RBI keeps lending rate unchanged at 6.5%

| @indiablooms | 07 Jun 2024, 10:17 am

New Delhi/IBNS: The Reserve Bank of India (RBI) has kept the key lending rate unchanged at 6.5% in its new monetary policy announced on Friday.

The RBI's announcement comes days after the Lok Sabha elections results were announced and ahead of the Budget 2024.

For the fiscal year 2025, the GDP growth is projected at 7.2%, up from 7 percent in FY 2024. 

"The GDP growth that we are now projecting for 2024-2025 is 7.2%," said RBI Governor Shaktikanta Das.

Das said deflation in fuel prices is underway while food inflation continues to remain elevated. 

The RBI Governor says the central bank is committed to keep the inflation rate to the target of 4 percent. 

The BSE Sensex, which witnessed a bloodbath on the poll result day, is now in green after the RBI projected the GDP at 7.2%.

Das said the Indian economy is "resilient". 

Commenting on the RBI monetary policy, Senior Managing Director of Essar Capital Ltd, Sanjay Palve, said, "Today's announcement by the Reserve Bank of India to keep the repo rate unchanged at 6.5 percent for the eighth consecutive time reflects a prudent and balanced approach to managing the country's economic health."

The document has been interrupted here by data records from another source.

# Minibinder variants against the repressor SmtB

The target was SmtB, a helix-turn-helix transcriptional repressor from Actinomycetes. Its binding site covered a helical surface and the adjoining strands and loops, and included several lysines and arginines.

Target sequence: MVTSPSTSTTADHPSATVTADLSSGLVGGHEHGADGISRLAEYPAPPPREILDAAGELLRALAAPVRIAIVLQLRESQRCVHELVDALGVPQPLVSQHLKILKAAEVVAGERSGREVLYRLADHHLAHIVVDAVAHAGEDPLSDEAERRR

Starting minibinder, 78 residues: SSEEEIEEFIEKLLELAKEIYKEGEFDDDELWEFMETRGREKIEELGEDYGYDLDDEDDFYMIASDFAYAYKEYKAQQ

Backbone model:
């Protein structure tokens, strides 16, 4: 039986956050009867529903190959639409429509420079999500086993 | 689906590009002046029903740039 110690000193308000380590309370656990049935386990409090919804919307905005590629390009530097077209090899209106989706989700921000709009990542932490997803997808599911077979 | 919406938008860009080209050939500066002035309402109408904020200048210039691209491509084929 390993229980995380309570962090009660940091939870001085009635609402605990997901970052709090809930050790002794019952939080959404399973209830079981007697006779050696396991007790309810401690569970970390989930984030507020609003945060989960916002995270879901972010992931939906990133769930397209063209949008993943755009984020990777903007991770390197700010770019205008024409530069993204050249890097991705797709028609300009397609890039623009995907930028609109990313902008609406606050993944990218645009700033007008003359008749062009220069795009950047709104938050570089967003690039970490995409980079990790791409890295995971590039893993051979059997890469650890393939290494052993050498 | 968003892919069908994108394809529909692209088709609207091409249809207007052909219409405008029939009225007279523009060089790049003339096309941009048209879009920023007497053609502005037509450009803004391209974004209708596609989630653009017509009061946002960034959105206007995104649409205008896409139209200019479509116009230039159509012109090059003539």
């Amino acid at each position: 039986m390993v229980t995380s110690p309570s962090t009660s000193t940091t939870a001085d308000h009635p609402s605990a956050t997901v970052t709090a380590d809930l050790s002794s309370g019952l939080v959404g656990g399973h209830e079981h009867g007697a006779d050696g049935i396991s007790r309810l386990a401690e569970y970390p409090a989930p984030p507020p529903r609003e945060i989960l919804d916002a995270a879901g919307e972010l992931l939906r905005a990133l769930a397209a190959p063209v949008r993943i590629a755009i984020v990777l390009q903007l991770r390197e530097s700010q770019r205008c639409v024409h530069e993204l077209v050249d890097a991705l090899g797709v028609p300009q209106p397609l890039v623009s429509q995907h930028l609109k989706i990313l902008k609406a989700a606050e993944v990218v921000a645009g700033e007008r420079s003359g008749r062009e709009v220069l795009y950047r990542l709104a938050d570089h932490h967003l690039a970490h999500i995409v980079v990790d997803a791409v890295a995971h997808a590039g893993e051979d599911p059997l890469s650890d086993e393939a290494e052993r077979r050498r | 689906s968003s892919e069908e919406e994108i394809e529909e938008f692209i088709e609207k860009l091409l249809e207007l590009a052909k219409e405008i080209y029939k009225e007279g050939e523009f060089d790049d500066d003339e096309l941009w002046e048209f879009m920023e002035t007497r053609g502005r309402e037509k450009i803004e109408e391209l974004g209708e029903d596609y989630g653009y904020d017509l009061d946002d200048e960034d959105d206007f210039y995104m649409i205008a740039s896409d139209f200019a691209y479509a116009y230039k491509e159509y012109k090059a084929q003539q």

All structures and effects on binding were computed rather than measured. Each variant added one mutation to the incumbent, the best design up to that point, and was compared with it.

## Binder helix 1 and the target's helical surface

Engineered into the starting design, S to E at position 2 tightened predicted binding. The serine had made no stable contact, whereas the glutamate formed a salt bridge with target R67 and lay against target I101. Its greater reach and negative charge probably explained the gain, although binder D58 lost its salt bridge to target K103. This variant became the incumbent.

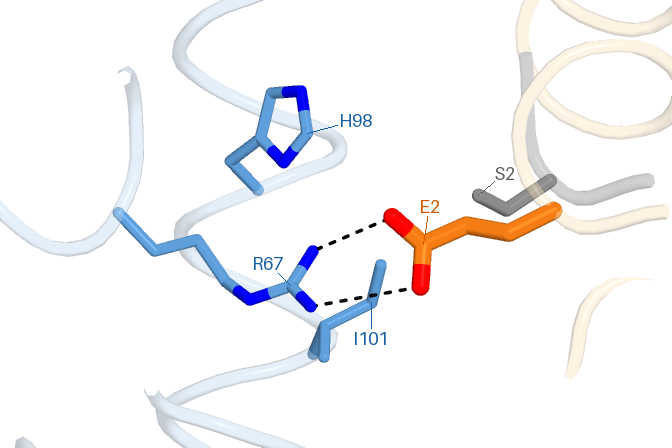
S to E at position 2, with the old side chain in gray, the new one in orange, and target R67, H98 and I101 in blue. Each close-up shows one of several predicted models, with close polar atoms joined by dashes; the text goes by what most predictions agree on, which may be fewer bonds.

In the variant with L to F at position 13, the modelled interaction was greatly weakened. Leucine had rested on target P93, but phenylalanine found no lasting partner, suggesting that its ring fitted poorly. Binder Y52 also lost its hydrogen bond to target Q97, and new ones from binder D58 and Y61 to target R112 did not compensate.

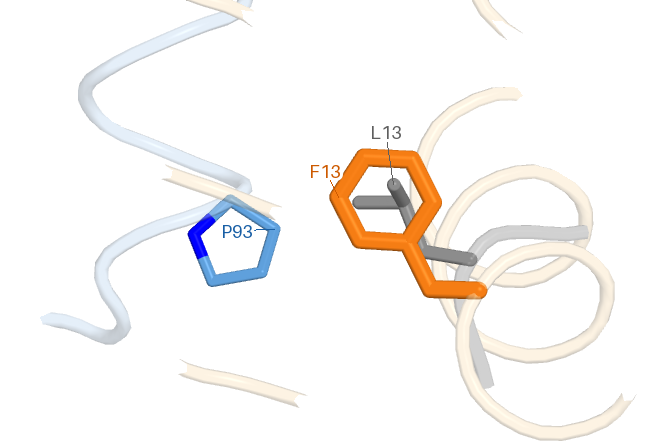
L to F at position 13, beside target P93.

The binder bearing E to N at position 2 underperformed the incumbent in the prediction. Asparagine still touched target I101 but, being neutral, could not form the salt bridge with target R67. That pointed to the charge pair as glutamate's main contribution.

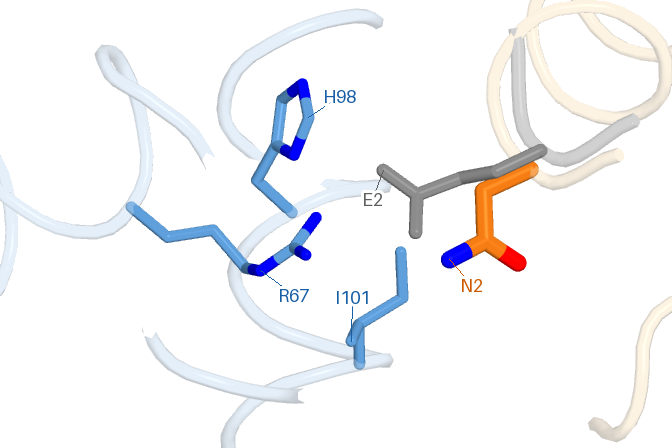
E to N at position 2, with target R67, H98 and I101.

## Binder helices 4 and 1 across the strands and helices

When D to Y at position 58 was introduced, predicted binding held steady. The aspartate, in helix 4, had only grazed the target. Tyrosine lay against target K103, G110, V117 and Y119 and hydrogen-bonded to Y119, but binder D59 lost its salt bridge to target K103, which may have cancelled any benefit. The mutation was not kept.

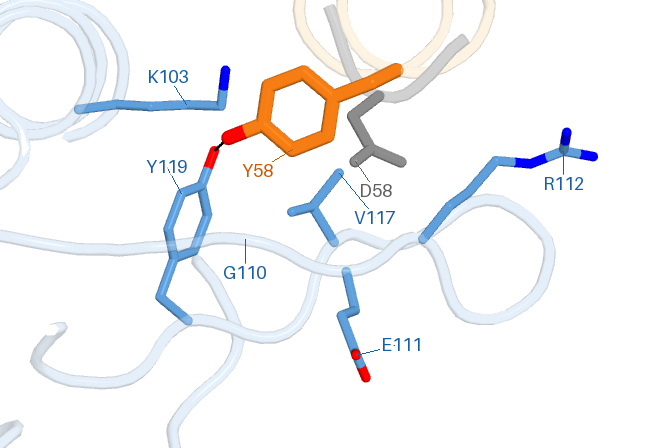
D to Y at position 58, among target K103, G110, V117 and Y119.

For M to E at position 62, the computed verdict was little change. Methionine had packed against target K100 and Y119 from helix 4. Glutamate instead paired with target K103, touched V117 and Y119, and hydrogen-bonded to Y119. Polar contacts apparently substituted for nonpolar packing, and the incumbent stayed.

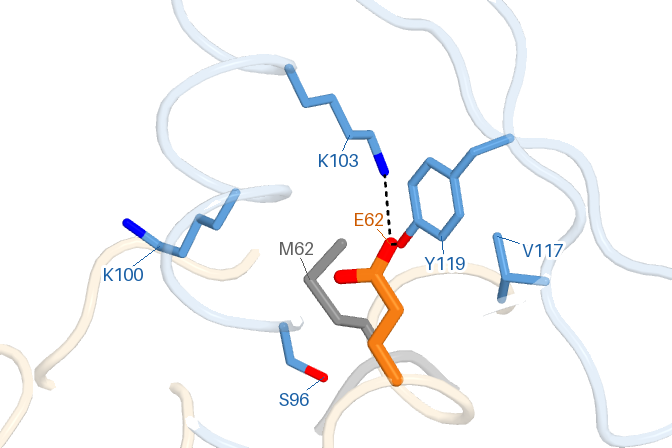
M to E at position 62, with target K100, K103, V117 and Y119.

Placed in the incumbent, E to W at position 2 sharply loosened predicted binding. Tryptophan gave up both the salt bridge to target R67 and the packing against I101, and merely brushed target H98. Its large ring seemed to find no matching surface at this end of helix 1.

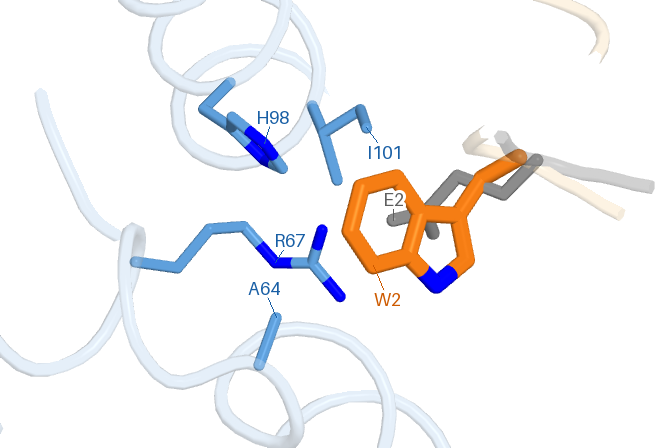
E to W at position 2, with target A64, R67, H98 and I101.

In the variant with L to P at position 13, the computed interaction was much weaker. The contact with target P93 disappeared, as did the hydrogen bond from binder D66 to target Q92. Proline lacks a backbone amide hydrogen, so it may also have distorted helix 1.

"By maintaining the repo rate, the RBI has provided stability in external benchmark lending rates, which is a welcome relief for borrowers as their EMIs will not rise," Sanjay Palve said. "This decision supports a stable financial environment, allowing us to continue focusing on sustainable growth and strategic investments."

"We remain committed to leveraging this period of stability to drive innovation and efficiency across our operations, contributing to India's economic resilience and progress. The upward revision of the FY25 GDP projection to 7.2 percent is also a positive indicator of our robust growth trajectory,” Palve added.

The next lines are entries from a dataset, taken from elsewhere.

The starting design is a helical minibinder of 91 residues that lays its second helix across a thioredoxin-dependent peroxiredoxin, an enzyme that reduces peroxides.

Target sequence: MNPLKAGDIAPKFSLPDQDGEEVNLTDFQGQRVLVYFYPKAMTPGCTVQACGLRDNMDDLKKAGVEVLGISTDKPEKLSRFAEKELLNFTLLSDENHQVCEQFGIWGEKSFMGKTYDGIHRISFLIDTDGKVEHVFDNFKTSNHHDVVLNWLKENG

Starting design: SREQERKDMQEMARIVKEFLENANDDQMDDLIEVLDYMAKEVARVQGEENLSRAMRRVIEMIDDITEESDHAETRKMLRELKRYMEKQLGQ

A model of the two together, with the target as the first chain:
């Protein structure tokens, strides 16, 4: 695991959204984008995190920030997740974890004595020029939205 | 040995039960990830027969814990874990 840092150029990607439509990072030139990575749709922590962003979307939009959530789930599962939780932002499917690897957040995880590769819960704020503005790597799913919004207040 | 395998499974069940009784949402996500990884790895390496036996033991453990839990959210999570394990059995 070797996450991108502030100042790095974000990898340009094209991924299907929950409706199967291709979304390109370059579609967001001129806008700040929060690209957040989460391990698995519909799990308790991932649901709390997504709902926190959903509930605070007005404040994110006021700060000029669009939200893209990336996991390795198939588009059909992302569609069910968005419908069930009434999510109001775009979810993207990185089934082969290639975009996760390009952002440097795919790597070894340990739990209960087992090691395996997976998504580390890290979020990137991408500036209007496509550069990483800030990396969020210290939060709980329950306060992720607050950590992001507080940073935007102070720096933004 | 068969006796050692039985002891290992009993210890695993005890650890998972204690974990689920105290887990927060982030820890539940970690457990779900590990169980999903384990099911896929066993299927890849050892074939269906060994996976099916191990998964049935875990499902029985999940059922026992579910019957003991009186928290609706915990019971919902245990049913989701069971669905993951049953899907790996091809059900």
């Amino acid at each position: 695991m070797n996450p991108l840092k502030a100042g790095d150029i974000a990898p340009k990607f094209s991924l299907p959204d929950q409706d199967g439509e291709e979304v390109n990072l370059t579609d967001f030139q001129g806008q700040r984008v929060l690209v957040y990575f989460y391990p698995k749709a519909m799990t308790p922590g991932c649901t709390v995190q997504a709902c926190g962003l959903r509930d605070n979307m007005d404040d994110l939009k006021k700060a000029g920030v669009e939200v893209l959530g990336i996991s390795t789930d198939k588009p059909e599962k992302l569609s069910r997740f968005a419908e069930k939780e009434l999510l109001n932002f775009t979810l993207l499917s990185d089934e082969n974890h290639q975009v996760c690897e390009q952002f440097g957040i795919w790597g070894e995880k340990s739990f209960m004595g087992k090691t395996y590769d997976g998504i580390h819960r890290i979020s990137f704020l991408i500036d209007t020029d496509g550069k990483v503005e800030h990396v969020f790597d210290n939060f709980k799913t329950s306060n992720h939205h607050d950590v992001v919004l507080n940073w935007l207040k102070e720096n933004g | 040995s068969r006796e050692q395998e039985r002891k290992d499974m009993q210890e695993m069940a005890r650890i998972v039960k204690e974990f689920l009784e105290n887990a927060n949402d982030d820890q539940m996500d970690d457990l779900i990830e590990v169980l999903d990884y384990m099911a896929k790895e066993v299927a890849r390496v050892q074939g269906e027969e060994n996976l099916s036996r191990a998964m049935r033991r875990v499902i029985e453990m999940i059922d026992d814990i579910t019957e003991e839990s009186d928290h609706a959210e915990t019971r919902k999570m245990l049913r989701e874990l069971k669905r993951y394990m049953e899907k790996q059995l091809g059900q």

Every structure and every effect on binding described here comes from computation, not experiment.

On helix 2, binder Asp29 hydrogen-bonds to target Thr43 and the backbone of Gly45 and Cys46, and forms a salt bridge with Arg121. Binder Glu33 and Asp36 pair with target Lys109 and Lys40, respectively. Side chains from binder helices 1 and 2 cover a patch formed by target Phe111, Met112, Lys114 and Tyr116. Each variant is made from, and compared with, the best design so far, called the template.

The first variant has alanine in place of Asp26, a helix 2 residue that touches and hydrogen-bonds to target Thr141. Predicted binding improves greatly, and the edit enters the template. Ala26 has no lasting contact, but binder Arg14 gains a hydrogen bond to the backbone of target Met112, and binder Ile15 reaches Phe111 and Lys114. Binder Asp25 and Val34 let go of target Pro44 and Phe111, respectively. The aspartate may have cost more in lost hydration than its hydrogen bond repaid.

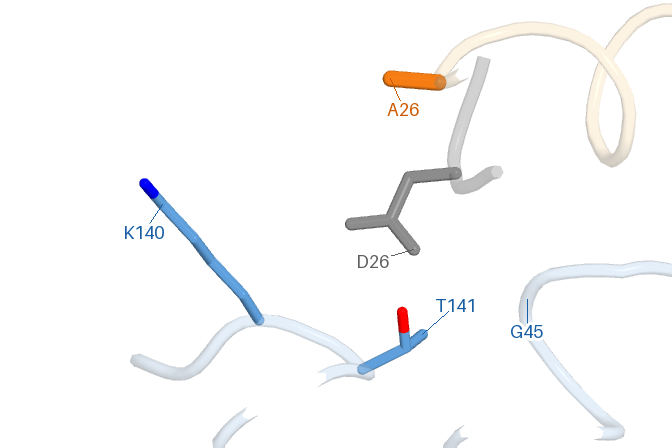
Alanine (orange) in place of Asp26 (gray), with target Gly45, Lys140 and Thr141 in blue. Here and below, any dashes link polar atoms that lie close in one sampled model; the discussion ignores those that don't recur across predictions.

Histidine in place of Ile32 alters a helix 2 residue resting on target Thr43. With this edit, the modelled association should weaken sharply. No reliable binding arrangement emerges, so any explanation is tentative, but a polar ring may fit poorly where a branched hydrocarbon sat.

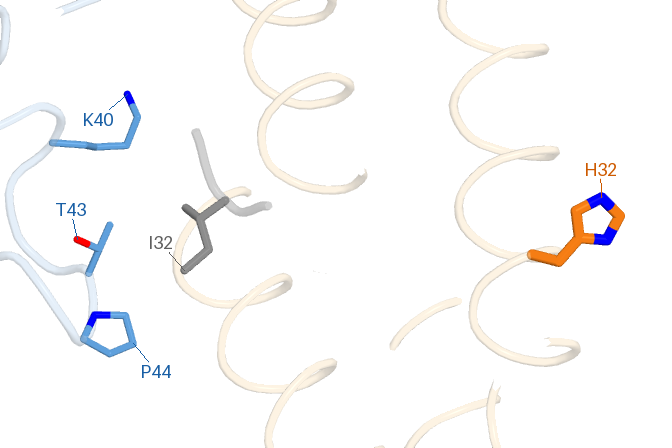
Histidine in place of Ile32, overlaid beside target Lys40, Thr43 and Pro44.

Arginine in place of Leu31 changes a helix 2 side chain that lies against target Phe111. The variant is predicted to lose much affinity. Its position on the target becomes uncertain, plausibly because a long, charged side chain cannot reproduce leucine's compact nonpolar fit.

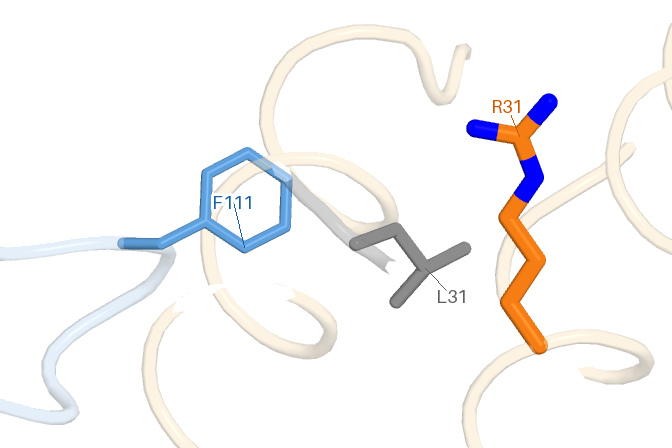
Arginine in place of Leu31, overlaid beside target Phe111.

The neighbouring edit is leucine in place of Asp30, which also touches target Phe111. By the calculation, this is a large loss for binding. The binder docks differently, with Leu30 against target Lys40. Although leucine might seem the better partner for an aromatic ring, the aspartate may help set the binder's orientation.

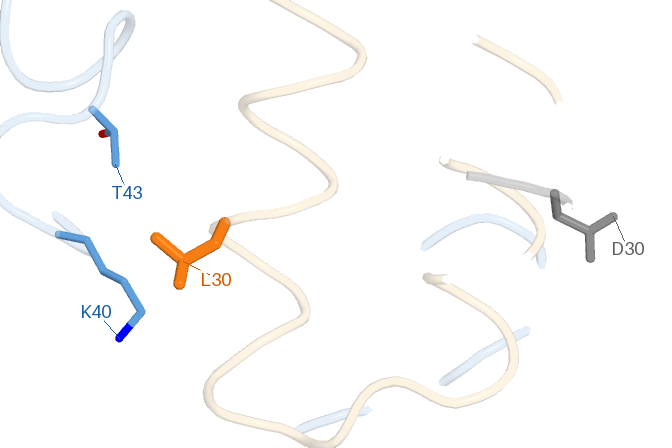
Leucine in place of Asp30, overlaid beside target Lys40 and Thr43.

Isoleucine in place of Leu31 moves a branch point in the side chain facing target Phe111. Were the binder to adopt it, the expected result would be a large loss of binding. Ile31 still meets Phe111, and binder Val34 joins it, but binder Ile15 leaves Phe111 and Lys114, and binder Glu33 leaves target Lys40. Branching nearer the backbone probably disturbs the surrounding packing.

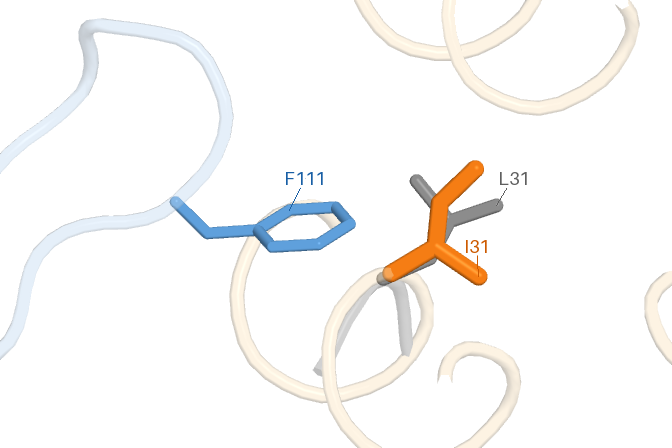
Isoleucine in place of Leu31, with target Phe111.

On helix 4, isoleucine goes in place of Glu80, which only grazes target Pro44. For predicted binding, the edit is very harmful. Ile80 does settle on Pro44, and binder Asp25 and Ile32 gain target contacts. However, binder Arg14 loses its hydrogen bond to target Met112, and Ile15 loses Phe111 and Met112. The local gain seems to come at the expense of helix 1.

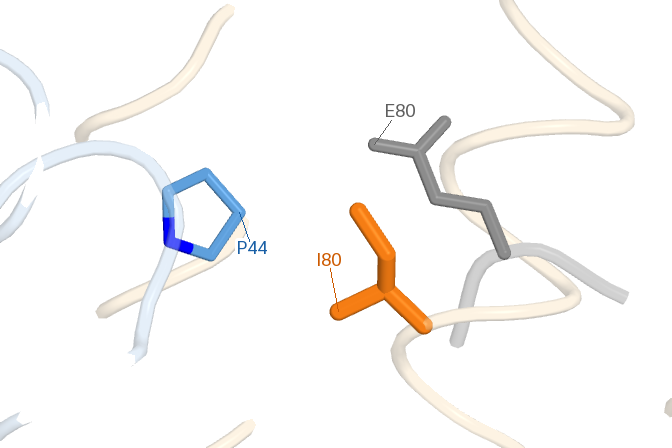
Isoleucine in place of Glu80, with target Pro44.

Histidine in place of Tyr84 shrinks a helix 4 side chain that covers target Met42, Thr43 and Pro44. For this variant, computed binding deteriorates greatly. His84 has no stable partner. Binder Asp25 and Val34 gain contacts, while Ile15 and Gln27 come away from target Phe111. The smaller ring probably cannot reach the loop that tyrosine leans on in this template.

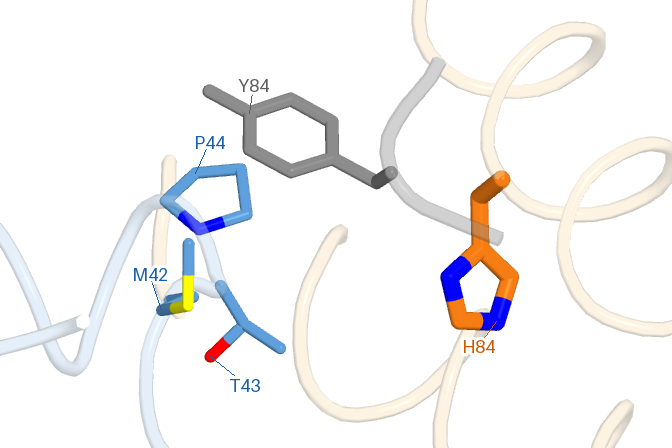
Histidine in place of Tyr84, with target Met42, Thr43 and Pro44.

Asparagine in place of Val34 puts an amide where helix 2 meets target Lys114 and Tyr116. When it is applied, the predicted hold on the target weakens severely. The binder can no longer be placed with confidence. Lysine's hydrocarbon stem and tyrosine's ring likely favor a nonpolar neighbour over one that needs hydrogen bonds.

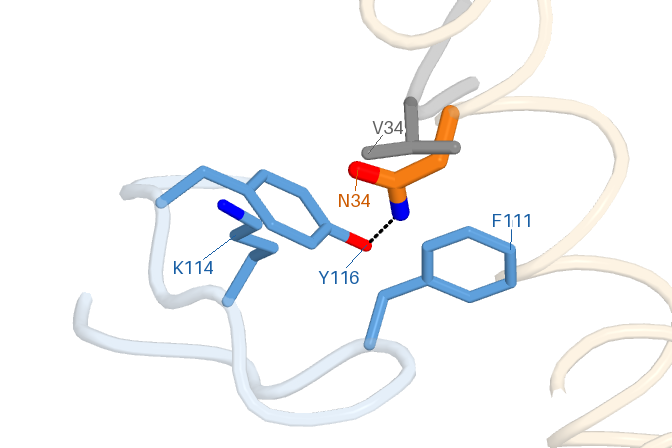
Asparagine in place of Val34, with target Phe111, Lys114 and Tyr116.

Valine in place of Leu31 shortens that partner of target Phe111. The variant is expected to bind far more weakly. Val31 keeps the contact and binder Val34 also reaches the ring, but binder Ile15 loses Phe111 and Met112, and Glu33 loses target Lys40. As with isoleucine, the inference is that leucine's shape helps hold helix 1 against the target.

Reacting to the development, Chief Economist and Executive Vice President of HDFC Bank, Abheek Barua, said, "The RBI remains in a wait and watch mode to assess domestic developments like the monsoon performance, food inflation, and the new fiscal strategy before moving on rates. We continue to see the possibility of a rate cut in Q4 2024."

"Despite the governor's emphasis that monetary policy decisions are driven primarily by domestic considerations, we think that any rate cut action could end up being aligned with the timing of the Fed’s rate cut cycle to limit financial market volatility," Barua said.

"On the regulatory front, the increase in bulk deposit limit to INR 3 crore from INR 2 crore, signals the RBI’s intention to encourage banks to garner greater retail deposits to fund credit growth," he added.

Executive Vice Chairman of Shriram Finance Umesh Revankar said, "With headline inflation moderating, liquidity remaining stable and growth figures being impressive, many observers felt that maybe this time, the MPC may want to consider adopting a dovish stand. However, with the geo-political situation still remaining volatile and India’s food inflation staying elevated, the RBI has rightly prioritised caution by maintaining status quo on policy rates."

"The RBI’s revised projection of a Real GDP growth rate of 7.2 percent for FY25 compared to 7 percent earlier is a sign of confidence in the Indian economy’s resilience, while the proposal to establish a Digital Payments Intelligence Platform promises to fortify the digital payments ecosystem, which will be further boosted by the inclusion of various recurring payments under the e-mandate framework,” Revankar said.